Que risque-t-on concrètement en l’absence de registre ?
L’absence de registre constitue un manquement à l’article 30 du RGPD. Sur le plan formel, elle peut donner lieu à une mise en demeure de la CNIL avec un délai de mise en conformité. Elle constitue également un facteur aggravant dans le cadre de toute sanction prononcée pour d’autres manquements constatés lors du même contrôle. Au-delà de la sanction administrative, l’absence de registre prive l’organisation de la capacité à démontrer sa conformité, ce qui peut représenter un désavantage commercial significatif dans des relations d’affaires où les partenaires et clients exigent des garanties en matière de protection des données, notamment dans le cadre des contrats de sous-traitance prévus à l’article 28 du RGPD.
Le registre suffit-il à prouver la conformité RGPD de mon organisation ?
Non. Le registre est un élément central de la conformité, mais il n’en est qu’un composant. La conformité au RGPD implique également que chaque traitement repose sur une base légale valide au sens de l’article 6, que les personnes concernées soient informées de leurs droits conformément aux articles 13 et 14, que les données soient sécurisées conformément à l’article 32, que les sous-traitants soient encadrés par des contrats conformes à l’article 28, que les droits d’accès, de rectification, d’effacement et d’opposition soient garantis et traités dans les délais. Le registre est la carte qui recense et documente. La conformité est le territoire, qui englobe l’ensemble des pratiques réelles de l’organisation.
Que faire si j’identifie des traitements non conformes en construisant le registre ?

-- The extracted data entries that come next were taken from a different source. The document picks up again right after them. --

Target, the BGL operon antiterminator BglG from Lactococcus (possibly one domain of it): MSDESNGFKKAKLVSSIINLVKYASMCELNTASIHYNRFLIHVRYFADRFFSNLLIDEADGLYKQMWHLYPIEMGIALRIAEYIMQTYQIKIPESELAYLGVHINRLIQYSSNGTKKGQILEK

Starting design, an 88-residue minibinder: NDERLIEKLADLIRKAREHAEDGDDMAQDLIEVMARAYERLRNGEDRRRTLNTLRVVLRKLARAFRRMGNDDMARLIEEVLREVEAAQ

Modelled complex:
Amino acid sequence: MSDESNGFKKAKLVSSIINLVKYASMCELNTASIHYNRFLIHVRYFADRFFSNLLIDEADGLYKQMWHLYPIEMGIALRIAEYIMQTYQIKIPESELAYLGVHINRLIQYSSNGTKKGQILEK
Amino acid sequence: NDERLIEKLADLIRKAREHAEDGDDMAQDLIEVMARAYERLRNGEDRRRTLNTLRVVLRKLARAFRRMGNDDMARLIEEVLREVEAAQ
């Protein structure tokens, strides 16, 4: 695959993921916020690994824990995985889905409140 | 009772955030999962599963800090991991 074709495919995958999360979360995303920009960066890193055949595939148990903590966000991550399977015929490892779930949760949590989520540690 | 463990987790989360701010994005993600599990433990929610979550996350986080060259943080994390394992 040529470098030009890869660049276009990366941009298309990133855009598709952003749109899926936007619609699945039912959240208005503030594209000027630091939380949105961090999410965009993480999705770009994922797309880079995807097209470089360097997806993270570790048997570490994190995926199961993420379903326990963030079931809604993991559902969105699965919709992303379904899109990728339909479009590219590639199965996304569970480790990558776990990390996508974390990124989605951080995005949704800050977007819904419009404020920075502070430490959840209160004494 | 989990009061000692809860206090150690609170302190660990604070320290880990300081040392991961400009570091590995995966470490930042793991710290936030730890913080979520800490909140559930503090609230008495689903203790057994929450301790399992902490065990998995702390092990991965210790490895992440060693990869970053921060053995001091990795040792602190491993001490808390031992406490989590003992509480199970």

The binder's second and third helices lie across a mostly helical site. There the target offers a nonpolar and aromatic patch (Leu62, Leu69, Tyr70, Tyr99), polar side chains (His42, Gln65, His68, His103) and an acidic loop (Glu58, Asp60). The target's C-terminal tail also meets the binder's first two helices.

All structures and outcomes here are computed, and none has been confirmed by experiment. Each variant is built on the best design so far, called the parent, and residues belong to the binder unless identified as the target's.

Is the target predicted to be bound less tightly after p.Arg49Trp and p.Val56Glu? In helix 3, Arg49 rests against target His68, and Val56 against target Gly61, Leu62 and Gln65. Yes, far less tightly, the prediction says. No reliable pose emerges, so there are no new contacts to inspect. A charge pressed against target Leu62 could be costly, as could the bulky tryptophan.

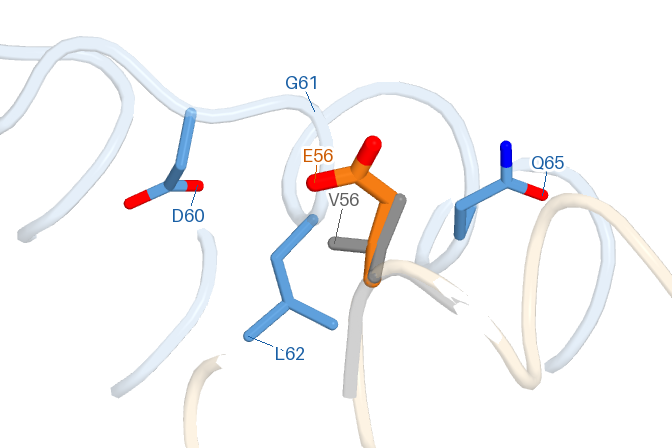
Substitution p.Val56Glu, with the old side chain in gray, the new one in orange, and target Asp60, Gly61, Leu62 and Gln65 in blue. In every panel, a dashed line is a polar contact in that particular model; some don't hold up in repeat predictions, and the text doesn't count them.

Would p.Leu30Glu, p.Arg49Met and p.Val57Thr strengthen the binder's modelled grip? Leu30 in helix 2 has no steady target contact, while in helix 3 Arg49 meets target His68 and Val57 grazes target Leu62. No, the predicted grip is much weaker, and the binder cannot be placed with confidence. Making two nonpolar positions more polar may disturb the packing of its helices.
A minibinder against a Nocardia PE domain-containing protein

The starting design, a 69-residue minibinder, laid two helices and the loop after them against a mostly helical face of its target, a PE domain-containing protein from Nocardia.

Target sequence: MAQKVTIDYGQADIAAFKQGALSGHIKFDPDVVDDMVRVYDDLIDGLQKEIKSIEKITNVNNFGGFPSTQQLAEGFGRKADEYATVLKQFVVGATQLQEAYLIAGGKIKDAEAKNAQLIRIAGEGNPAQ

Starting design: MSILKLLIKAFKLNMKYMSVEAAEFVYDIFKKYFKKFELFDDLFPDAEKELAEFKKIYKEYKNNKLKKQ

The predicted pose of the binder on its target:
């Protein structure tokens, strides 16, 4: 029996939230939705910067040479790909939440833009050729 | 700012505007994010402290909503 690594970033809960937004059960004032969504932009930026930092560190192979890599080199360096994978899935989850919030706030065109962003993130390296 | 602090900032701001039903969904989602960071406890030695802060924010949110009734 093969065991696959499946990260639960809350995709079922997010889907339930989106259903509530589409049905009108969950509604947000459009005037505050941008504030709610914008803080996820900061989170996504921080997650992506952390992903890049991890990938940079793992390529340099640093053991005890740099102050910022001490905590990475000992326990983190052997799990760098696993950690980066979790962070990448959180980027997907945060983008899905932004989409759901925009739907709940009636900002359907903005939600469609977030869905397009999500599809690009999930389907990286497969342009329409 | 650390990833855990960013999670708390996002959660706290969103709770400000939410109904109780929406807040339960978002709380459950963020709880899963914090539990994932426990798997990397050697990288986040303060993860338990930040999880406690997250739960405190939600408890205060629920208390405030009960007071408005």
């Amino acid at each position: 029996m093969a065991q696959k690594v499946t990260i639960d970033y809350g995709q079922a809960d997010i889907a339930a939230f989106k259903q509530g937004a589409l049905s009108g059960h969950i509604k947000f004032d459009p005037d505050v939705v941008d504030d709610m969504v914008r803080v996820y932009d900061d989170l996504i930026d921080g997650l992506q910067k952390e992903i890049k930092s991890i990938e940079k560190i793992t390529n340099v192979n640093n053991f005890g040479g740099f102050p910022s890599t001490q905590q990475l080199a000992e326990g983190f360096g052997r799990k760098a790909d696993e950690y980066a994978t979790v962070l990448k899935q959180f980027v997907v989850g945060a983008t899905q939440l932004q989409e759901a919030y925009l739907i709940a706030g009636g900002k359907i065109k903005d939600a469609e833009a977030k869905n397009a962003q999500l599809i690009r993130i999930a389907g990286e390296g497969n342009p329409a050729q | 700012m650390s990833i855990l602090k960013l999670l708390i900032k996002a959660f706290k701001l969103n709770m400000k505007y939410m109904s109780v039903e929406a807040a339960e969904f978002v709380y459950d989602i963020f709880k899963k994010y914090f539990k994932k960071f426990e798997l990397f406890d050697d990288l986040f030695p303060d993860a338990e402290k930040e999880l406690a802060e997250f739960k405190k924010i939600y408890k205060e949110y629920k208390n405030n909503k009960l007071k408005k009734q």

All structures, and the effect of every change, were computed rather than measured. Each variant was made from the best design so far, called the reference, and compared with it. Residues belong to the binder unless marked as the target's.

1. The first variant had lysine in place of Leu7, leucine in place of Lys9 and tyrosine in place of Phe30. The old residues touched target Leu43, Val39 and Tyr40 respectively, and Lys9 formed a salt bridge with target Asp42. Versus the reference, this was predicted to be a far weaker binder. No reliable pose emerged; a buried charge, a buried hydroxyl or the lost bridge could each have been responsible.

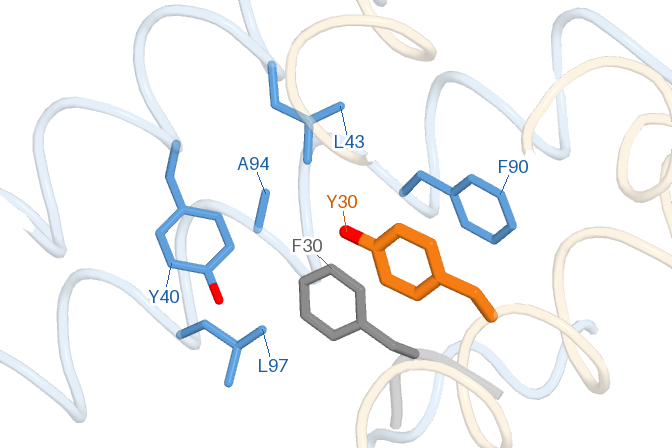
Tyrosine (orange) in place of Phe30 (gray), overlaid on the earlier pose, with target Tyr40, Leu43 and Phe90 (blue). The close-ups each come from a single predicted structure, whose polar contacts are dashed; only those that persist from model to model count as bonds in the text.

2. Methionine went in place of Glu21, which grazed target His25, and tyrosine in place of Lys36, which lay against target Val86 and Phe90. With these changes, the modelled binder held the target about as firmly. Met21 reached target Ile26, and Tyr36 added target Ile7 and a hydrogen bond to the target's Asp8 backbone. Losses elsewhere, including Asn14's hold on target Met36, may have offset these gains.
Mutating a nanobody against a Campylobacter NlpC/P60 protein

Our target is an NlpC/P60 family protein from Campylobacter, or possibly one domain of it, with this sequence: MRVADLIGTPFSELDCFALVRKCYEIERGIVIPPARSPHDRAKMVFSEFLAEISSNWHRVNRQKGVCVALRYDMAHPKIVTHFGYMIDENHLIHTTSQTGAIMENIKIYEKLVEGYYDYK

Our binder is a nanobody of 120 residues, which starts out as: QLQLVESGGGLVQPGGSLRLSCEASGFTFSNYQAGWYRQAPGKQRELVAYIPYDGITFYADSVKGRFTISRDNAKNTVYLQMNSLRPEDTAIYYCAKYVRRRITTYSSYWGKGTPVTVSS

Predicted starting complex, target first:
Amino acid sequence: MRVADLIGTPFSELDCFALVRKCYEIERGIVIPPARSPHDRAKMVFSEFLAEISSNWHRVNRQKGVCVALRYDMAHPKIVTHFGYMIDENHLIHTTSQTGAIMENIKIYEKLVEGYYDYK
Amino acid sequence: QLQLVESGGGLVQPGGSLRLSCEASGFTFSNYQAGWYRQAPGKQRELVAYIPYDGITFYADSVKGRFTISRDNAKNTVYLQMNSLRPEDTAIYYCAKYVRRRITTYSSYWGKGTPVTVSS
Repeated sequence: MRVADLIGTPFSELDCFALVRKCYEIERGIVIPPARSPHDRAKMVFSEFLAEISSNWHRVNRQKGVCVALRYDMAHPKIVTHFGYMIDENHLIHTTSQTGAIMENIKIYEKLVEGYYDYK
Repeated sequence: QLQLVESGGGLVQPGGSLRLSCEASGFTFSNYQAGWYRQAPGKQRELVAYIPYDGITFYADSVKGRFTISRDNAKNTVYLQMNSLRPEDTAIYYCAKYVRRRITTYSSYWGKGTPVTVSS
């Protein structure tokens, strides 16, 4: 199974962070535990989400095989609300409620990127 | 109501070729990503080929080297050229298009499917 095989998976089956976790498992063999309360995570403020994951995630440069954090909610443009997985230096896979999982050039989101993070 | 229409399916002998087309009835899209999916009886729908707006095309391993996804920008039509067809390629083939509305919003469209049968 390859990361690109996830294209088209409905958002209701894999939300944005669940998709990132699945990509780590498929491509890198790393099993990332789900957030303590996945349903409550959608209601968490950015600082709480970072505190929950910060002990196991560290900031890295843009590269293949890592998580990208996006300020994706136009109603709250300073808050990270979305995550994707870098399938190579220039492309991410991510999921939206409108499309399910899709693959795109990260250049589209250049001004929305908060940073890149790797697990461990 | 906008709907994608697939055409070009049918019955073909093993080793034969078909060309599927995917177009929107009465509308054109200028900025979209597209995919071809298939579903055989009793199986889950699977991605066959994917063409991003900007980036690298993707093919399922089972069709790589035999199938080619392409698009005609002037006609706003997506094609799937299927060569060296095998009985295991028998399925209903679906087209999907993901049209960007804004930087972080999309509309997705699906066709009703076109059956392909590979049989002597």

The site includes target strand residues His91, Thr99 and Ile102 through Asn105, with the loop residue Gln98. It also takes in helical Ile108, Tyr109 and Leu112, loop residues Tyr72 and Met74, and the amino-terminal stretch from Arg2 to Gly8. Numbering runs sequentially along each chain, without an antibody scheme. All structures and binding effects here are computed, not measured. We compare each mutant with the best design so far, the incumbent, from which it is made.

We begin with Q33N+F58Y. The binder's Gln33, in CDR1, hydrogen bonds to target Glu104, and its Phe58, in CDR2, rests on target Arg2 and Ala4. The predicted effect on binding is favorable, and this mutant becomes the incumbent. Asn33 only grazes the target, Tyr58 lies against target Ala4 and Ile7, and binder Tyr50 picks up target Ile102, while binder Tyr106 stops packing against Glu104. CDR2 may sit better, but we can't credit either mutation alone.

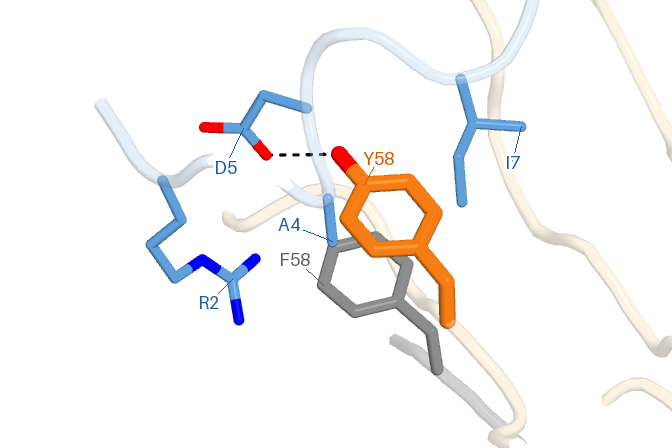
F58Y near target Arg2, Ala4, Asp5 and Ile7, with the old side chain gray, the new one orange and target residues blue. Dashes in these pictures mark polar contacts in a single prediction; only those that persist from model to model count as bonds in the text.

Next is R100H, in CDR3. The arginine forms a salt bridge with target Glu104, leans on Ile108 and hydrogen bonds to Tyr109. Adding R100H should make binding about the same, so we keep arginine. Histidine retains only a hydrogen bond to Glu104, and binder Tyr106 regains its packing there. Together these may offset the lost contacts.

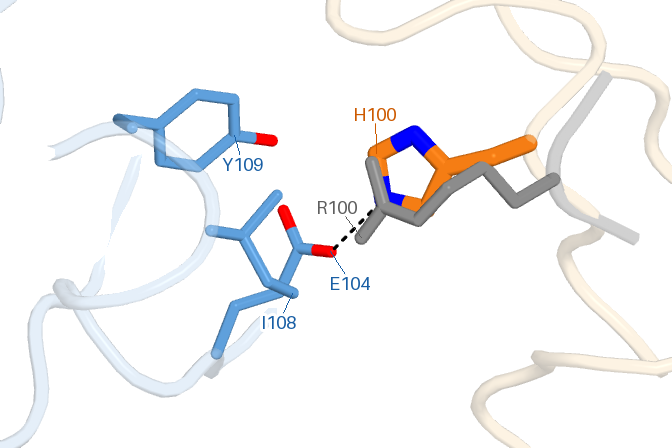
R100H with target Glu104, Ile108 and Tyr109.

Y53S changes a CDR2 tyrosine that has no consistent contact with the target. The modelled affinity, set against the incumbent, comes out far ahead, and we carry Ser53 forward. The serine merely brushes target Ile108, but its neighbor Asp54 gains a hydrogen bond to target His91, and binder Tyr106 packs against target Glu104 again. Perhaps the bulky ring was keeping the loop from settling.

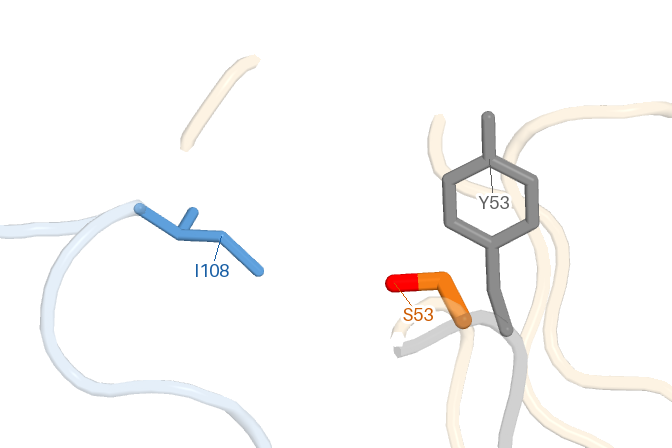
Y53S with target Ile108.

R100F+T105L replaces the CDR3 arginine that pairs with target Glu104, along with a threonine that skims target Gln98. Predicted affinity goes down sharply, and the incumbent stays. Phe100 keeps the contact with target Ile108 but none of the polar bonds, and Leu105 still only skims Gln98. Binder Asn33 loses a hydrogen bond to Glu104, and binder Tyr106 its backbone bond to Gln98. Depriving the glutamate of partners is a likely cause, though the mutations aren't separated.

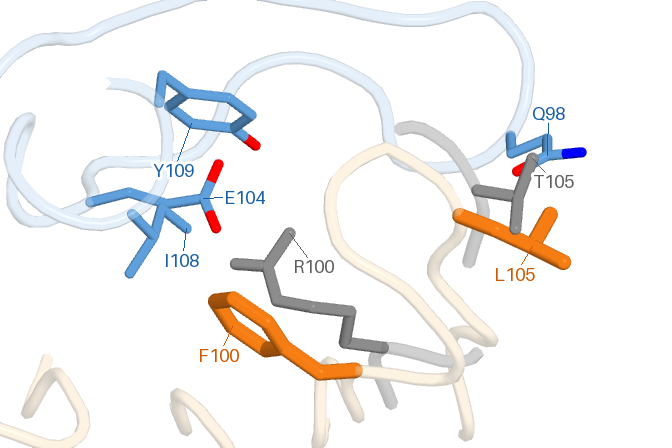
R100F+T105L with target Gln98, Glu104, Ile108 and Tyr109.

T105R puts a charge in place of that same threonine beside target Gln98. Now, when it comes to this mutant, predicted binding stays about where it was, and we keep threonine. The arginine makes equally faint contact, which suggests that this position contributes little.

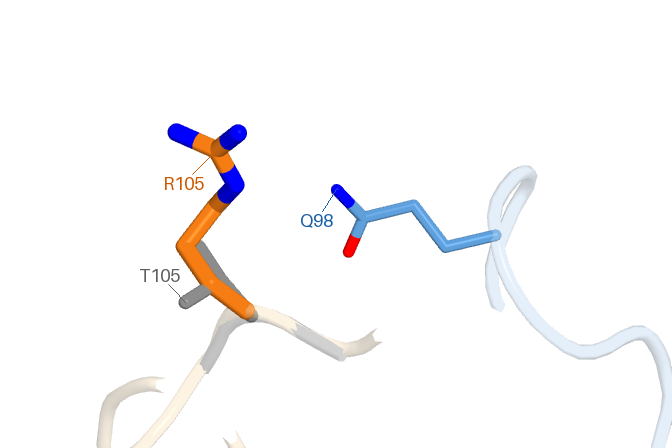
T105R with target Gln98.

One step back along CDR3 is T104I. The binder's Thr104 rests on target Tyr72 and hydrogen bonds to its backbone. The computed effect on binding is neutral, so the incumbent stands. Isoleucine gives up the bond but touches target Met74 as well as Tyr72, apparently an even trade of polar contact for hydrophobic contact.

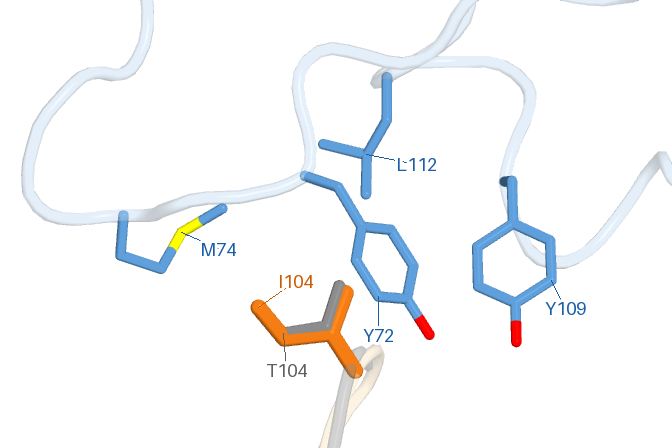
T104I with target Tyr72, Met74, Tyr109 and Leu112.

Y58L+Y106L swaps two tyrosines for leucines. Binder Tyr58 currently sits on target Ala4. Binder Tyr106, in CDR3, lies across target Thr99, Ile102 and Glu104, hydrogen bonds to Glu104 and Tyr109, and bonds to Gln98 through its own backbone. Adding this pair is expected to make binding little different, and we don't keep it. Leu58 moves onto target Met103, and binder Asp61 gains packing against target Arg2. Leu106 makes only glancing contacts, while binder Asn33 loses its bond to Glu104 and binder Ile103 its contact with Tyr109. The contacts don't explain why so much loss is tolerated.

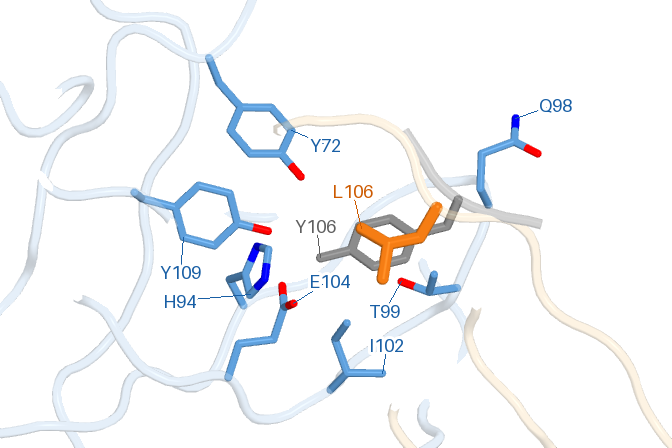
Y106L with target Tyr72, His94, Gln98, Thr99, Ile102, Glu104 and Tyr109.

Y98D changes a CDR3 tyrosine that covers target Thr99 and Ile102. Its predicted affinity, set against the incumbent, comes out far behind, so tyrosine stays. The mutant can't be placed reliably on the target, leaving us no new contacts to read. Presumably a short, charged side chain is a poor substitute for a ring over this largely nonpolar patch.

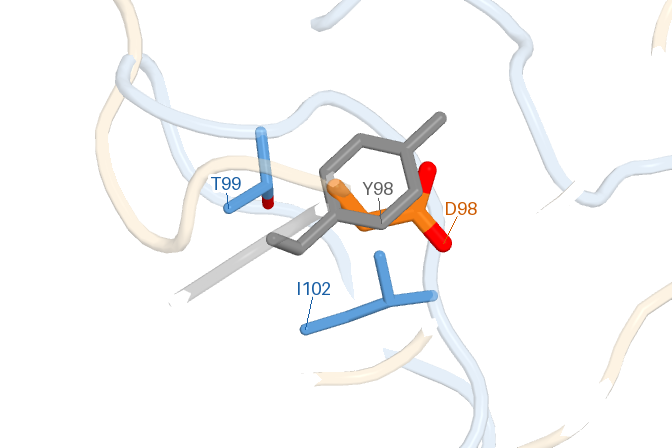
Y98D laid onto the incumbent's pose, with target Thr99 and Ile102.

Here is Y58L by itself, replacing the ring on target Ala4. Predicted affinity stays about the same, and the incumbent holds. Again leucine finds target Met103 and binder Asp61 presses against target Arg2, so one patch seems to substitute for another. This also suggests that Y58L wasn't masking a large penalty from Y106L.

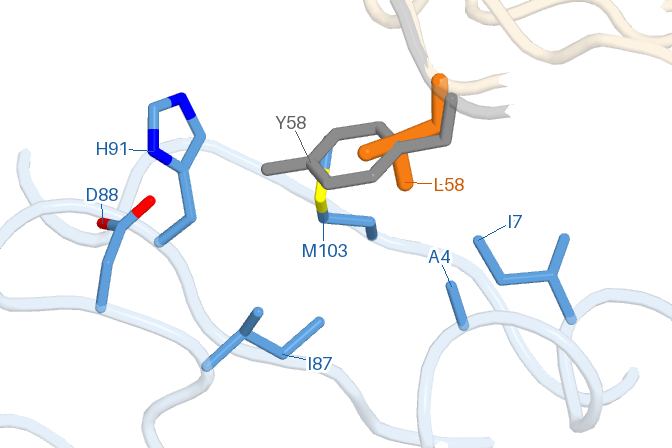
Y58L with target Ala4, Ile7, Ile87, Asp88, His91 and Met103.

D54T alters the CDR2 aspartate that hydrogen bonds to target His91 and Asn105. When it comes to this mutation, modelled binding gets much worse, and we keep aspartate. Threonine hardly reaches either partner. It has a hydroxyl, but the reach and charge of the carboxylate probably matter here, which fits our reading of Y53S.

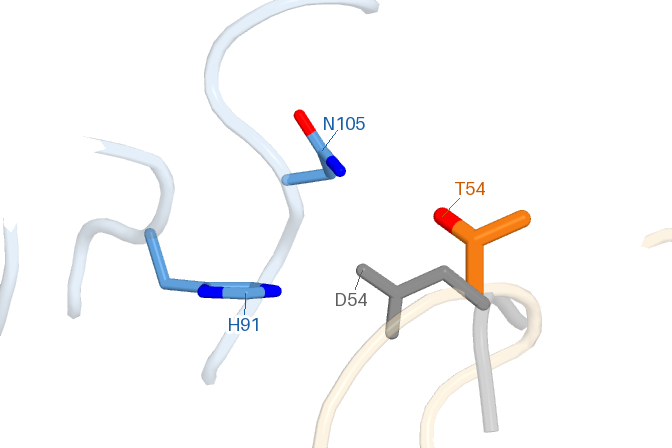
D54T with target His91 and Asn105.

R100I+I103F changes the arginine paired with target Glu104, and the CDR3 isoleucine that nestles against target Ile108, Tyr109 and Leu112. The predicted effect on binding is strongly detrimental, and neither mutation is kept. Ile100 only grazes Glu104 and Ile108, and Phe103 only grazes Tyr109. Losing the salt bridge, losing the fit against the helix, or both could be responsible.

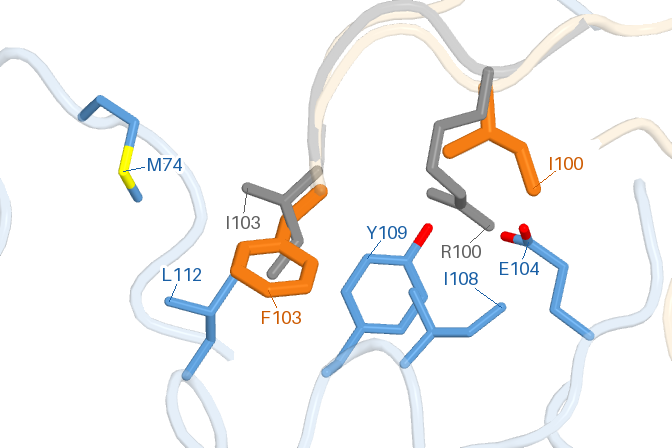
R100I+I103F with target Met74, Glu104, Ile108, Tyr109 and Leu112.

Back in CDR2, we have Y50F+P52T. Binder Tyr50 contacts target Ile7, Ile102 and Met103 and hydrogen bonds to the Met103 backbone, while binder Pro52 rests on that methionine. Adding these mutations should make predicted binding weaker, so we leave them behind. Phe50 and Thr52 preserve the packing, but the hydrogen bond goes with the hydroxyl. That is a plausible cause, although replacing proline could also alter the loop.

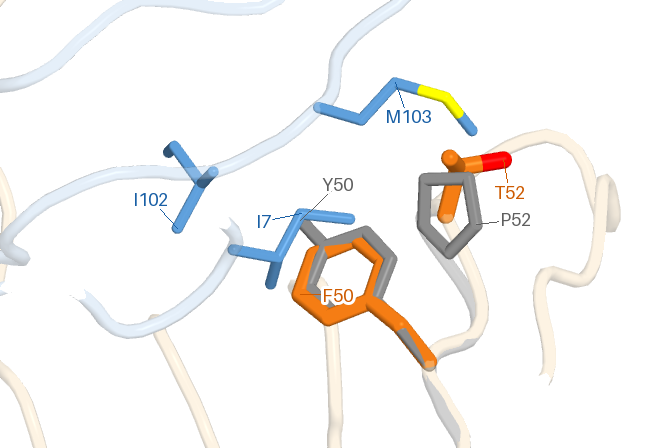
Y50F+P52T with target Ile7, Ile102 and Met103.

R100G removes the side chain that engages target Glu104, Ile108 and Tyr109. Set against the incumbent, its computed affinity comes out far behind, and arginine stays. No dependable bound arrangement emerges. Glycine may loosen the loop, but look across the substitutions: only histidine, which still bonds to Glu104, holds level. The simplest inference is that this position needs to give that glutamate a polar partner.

C’est précisément l’une des utilités majeures de cet exercice. Lorsqu’un traitement est identifié sans base légale valide, avec des durées de conservation excessives ou sans encadrement contractuel du sous-traitant concerné, le registre doit le documenter tel qu’il est, avec une mention indiquant qu’une action corrective est en cours. Il convient ensuite de prioriser les corrections selon le niveau de risque de chaque traitement, en commençant par ceux qui exposent les personnes concernées aux risques les plus élevés. Un registre honnête qui documente les non-conformités identifiées et le plan d’action associé pour y remédier est bien mieux perçu par la CNIL qu’un registre qui affiche une conformité inexistante. La démarche compte autant que le résultat.